Pull out from the material below all lines with "longer".

[[ RECORD SET open ]]

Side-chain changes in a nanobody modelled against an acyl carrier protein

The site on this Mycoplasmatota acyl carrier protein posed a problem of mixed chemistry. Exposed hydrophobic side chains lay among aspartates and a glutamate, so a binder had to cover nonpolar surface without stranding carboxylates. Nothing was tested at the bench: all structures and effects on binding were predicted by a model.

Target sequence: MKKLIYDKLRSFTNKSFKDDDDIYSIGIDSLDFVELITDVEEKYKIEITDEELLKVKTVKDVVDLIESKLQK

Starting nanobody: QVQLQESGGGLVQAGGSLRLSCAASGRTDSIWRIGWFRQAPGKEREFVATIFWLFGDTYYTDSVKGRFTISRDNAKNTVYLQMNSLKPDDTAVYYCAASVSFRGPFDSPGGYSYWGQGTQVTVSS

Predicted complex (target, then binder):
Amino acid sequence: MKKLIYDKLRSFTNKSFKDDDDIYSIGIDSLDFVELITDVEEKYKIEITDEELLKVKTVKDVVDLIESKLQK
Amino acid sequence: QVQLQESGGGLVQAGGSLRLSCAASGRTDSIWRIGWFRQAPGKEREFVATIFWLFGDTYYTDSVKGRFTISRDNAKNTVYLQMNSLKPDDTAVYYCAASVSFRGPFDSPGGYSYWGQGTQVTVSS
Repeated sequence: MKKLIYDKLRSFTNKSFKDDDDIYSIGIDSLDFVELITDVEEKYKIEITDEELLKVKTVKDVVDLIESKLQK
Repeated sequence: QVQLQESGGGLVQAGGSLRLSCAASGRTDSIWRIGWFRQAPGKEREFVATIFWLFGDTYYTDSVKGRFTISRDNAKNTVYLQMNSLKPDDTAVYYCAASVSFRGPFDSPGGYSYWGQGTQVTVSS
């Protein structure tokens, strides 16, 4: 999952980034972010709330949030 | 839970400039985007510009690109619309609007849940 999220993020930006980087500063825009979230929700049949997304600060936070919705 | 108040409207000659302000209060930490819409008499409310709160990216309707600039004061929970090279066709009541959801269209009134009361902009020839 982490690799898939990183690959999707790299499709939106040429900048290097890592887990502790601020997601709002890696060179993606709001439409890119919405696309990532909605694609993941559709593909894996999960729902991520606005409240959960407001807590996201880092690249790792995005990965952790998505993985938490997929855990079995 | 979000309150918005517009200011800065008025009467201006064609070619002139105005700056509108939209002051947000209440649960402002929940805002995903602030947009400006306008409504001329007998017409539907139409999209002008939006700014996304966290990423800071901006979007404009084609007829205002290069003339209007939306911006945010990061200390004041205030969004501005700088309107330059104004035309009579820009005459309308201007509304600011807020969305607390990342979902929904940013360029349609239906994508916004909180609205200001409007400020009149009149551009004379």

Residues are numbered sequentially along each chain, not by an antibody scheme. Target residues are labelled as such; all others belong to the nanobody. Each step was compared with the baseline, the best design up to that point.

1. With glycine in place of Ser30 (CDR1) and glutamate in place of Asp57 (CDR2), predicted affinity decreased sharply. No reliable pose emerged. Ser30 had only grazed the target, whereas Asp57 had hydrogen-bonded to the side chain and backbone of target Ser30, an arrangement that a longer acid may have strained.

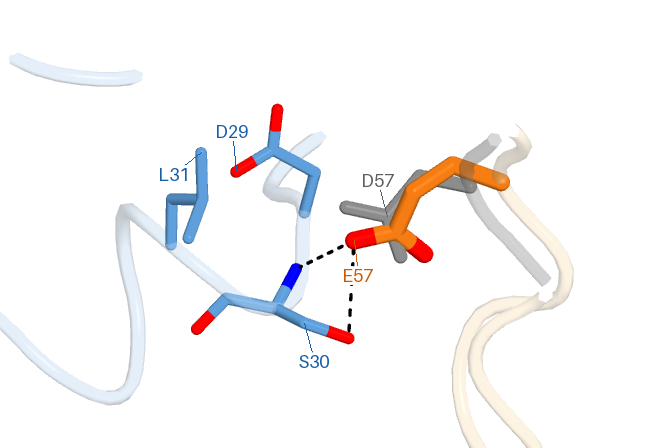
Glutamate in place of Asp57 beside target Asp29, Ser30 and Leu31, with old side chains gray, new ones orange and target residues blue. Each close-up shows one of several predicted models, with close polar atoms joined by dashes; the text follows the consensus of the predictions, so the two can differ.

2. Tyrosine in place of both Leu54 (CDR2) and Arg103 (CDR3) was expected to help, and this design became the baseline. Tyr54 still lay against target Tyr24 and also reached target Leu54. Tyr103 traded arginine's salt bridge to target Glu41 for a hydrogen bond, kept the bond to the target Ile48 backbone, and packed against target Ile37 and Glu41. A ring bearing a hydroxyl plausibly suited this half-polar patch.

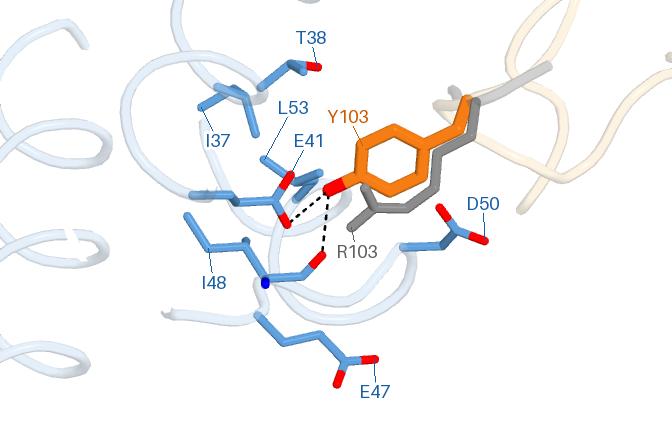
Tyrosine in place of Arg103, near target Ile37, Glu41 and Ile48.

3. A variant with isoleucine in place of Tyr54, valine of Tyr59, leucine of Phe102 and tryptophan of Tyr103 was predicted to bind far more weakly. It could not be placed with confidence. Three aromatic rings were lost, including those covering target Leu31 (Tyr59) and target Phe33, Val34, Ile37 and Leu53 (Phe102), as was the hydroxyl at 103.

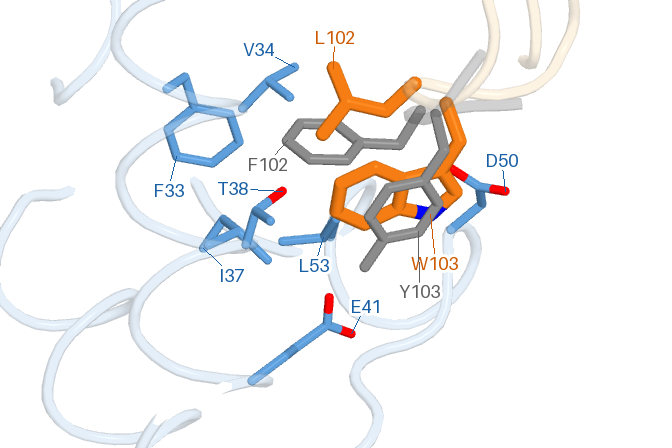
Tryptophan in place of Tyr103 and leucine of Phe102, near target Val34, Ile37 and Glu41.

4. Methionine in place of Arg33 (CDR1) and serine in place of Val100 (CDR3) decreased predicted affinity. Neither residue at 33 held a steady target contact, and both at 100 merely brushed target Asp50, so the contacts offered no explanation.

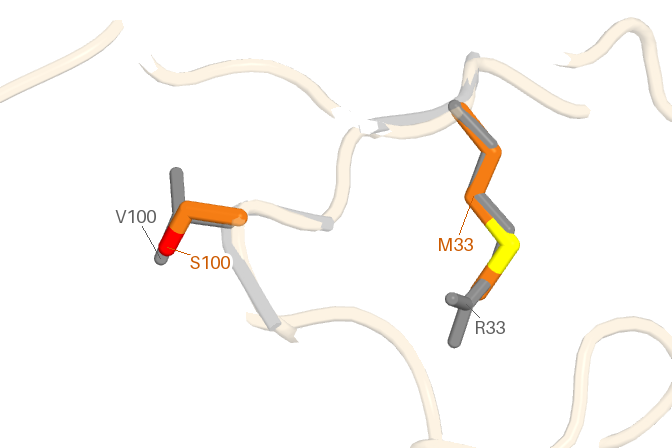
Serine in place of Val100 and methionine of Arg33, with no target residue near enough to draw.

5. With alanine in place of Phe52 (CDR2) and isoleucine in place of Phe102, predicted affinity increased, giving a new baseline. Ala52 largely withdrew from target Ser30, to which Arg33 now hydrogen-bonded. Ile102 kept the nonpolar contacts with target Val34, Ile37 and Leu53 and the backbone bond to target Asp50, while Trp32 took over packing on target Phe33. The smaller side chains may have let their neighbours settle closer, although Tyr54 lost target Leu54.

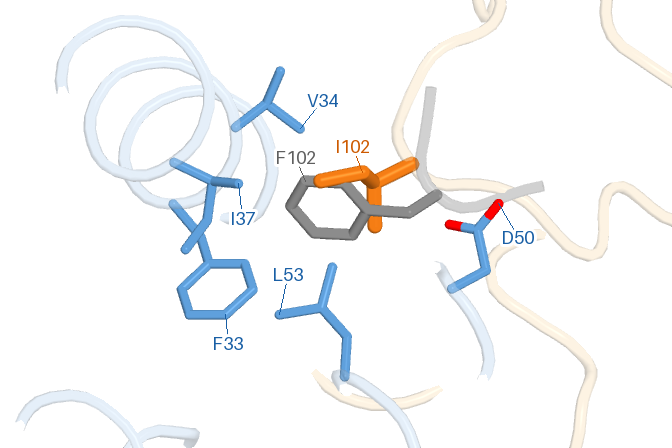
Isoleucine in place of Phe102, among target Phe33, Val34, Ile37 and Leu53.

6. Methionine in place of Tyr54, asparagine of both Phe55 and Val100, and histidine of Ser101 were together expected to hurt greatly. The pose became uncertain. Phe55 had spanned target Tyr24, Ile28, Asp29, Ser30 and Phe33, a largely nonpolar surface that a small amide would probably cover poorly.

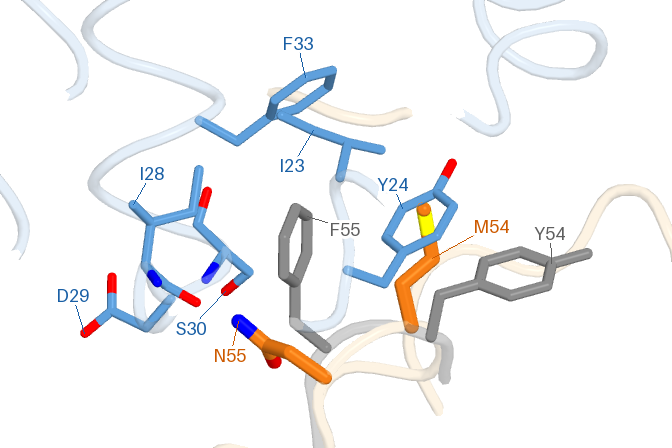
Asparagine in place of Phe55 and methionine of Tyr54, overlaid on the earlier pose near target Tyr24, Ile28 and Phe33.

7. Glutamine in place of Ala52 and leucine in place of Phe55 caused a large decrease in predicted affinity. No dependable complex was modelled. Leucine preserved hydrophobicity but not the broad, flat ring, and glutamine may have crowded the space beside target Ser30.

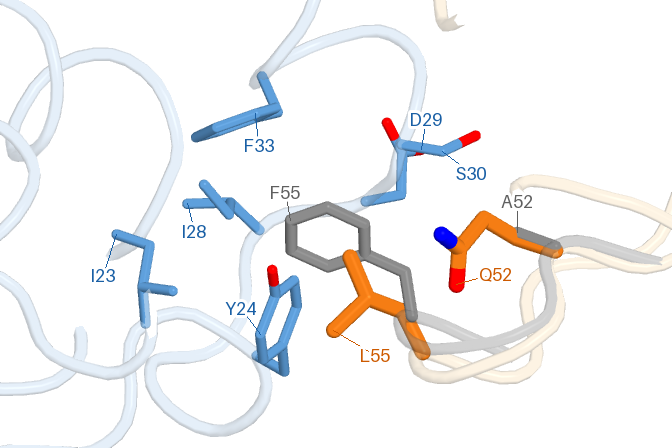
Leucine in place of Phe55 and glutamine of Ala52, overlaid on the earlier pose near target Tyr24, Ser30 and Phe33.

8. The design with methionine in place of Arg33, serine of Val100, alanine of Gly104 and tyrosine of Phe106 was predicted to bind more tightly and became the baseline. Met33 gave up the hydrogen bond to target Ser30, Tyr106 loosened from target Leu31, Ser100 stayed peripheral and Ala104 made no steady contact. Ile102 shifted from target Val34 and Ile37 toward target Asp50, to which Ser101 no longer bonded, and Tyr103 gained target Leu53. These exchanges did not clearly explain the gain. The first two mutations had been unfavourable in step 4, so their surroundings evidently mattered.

[[ RECORD SET closed ]]

▶ PROBLEM SOLUTION:
1. With glycine in place of Ser30 (CDR1) and glutamate in place of Asp57 (CDR2), predicted affinity decreased sharply. No reliable pose emerged. Ser30 had only grazed the target, whereas Asp57 had hydrogen-bonded to the side chain and backbone of target Ser30, an arrangement that a longer acid may have strained.
8. The design with methionine in place of Arg33, serine of Val100, alanine of Gly104 and tyrosine of Phe106 was predicted to bind more tightly and became the baseline. Met33 gave up the hydrogen bond to target Ser30, Tyr106 loosened from target Leu31, Ser100 stayed peripheral and Ala104 made no steady contact. Ile102 shifted from target Val34 and Ile37 toward target Asp50, to which Ser101 no longer bonded, and Tyr103 gained target Leu53. These exchanges did not clearly explain the gain. The first two mutations had been unfavourable in step 4, so their surroundings evidently mattered.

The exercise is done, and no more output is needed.